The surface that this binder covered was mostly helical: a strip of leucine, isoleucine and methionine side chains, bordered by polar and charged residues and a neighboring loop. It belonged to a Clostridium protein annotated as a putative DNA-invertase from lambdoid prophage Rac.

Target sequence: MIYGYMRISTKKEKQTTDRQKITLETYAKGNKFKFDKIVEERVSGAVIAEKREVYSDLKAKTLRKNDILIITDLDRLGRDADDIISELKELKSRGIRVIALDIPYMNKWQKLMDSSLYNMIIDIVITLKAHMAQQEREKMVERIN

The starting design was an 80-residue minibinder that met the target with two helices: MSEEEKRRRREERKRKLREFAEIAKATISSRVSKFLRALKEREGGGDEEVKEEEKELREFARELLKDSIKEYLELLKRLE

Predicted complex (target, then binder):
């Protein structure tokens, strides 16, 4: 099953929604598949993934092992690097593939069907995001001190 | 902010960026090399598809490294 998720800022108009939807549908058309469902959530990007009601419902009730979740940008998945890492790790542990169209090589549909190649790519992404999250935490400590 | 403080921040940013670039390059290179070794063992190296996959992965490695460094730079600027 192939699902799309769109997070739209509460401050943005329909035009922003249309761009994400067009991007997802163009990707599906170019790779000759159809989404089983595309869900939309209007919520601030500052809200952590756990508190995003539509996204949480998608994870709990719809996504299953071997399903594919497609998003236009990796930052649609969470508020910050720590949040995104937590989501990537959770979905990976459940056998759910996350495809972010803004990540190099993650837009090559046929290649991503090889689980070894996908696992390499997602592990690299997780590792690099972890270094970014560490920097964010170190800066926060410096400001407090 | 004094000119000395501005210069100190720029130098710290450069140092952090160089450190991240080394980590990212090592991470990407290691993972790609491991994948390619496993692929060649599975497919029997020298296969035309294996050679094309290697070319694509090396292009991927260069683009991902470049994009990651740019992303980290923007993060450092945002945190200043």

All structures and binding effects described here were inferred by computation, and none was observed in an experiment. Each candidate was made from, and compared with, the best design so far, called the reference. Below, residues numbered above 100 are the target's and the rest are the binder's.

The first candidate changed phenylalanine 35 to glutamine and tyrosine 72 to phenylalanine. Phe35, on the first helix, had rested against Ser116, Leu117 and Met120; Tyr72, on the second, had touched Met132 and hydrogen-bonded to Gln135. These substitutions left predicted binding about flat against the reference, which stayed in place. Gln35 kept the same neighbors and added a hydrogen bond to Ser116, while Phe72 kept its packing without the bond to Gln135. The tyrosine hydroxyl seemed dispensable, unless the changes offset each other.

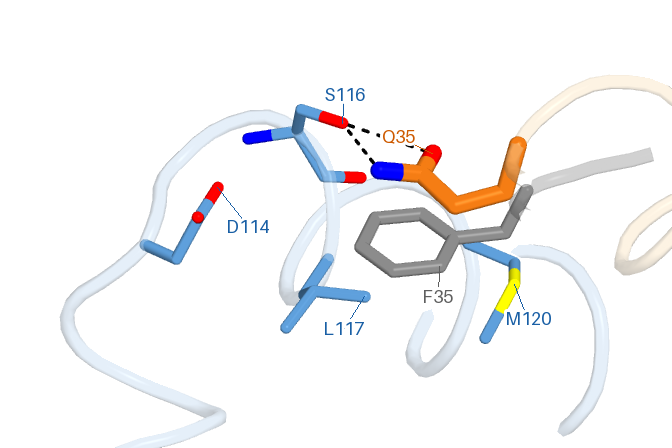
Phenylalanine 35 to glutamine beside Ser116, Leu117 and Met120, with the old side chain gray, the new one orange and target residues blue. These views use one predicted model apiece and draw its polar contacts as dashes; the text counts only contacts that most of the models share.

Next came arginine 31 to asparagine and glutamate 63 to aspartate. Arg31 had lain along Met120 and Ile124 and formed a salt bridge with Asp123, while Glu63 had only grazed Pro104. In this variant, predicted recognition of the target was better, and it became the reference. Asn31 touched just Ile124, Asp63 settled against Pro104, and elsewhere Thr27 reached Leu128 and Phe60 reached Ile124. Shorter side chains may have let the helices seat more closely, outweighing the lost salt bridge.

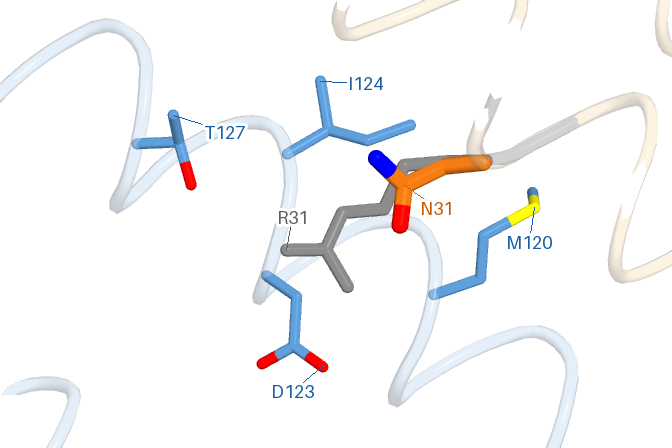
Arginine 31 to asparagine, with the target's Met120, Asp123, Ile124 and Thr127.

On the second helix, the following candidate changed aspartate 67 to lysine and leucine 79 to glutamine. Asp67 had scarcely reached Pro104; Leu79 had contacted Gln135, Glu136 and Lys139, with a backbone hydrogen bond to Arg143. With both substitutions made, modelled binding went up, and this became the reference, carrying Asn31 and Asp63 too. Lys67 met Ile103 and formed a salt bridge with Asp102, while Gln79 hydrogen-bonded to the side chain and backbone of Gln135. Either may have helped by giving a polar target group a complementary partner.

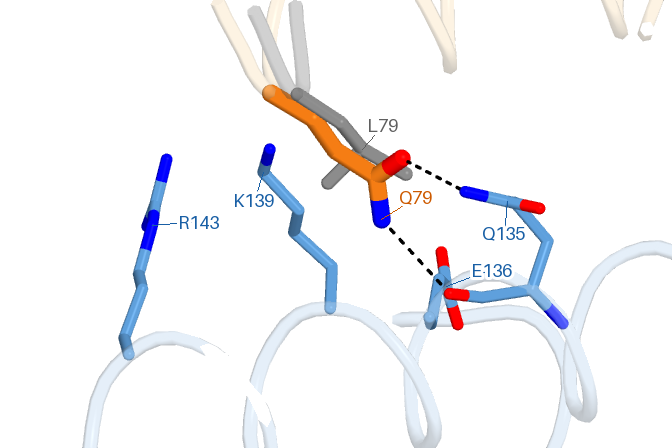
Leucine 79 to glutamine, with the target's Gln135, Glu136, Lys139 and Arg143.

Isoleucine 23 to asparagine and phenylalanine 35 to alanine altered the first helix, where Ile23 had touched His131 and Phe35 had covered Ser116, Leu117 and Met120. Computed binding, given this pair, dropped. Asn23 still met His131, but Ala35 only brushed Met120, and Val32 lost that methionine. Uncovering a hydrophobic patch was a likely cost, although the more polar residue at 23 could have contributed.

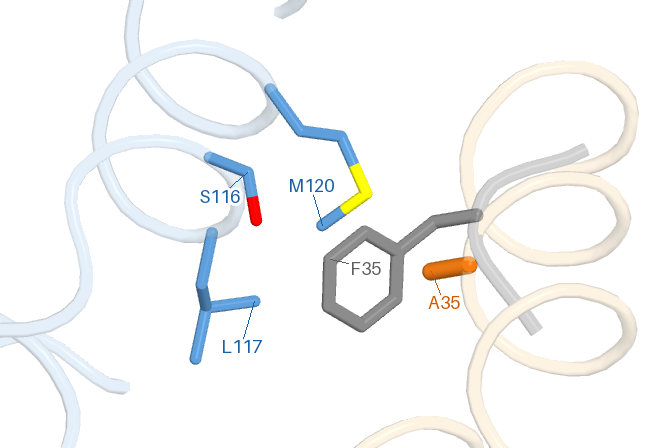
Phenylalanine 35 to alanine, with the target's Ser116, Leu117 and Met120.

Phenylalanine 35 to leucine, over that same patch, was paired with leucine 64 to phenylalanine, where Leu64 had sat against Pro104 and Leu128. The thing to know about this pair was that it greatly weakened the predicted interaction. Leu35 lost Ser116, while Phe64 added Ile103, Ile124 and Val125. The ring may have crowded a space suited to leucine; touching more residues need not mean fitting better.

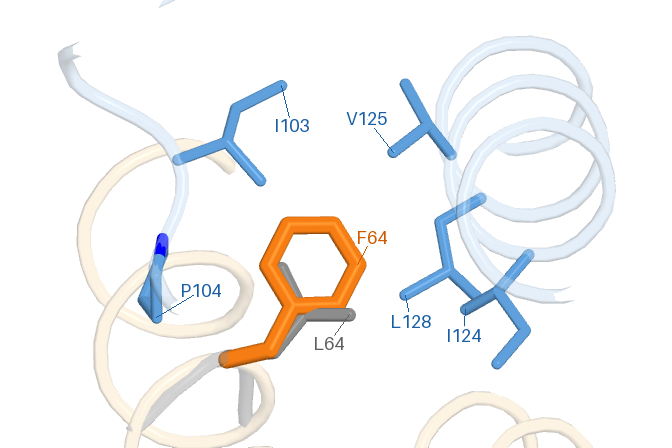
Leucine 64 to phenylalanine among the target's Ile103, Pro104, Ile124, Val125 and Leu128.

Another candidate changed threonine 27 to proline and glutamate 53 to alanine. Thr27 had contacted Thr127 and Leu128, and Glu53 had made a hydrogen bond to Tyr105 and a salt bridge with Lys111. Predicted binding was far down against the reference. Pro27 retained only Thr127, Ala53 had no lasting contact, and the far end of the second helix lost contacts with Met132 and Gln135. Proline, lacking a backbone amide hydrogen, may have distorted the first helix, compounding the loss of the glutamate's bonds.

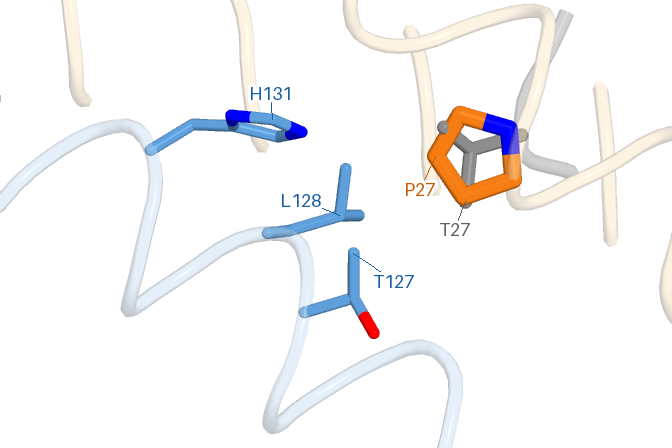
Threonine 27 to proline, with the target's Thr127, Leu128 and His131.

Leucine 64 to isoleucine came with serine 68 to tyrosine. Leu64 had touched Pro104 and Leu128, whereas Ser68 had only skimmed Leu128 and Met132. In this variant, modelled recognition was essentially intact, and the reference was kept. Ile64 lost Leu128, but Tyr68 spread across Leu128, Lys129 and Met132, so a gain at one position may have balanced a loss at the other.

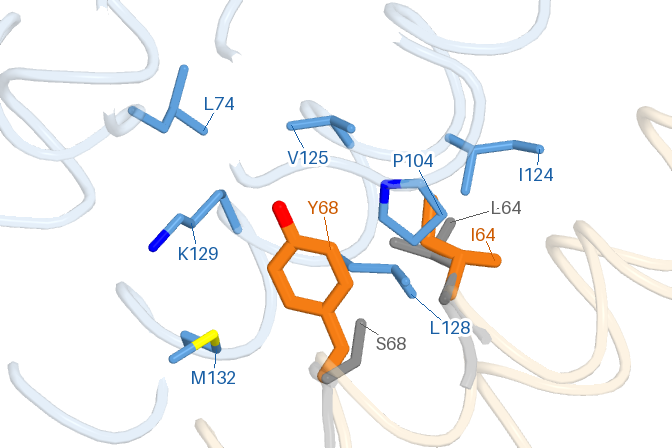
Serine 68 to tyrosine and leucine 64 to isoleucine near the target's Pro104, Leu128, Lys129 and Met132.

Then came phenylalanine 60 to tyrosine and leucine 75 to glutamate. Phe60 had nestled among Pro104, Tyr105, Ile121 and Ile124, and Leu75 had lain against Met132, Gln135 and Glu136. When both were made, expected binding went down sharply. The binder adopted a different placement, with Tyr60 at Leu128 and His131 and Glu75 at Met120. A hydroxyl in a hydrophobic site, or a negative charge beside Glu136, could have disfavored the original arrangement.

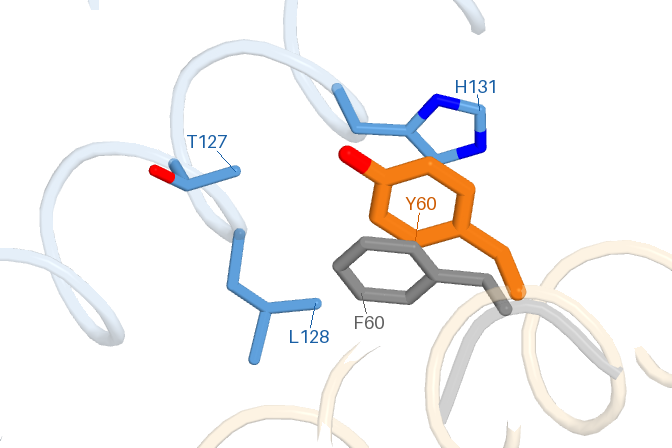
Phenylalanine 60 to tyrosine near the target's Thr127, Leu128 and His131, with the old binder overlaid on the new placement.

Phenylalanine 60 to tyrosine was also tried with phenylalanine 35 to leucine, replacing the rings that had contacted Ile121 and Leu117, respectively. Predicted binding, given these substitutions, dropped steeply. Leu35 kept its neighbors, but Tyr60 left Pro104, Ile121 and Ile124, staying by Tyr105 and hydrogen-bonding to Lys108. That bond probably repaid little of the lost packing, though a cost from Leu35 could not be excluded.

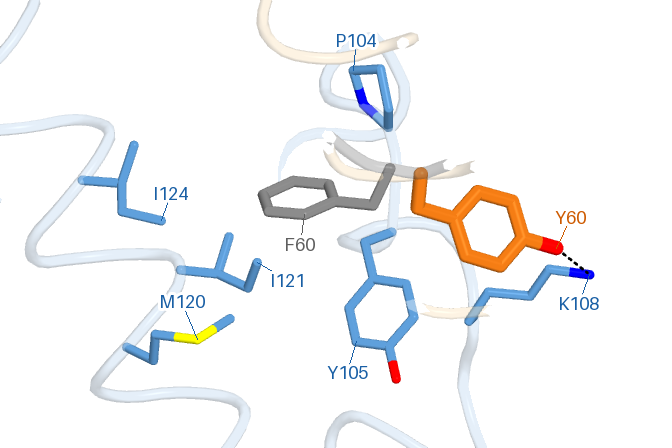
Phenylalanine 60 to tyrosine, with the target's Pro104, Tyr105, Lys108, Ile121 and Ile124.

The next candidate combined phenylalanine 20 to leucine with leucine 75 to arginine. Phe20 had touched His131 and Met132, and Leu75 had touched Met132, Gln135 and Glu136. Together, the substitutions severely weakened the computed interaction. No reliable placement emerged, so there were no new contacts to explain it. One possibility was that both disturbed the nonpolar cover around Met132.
---------------
→ Assignment:
The lines to return are those with the string "better" in them; copy each from the entries above.

→ Result below:
Next came arginine 31 to asparagine and glutamate 63 to aspartate. Arg31 had lain along Met120 and Ile124 and formed a salt bridge with Asp123, while Glu63 had only grazed Pro104. In this variant, predicted recognition of the target was better, and it became the reference. Asn31 touched just Ile124, Asp63 settled against Pro104, and elsewhere Thr27 reached Leu128 and Phe60 reached Ile124. Shorter side chains may have let the helices seat more closely, outweighing the lost salt bridge.
Phenylalanine 35 to leucine, over that same patch, was paired with leucine 64 to phenylalanine, where Leu64 had sat against Pro104 and Leu128. The thing to know about this pair was that it greatly weakened the predicted interaction. Leu35 lost Ser116, while Phe64 added Ile103, Ile124 and Val125. The ring may have crowded a space suited to leucine; touching more residues need not mean fitting better.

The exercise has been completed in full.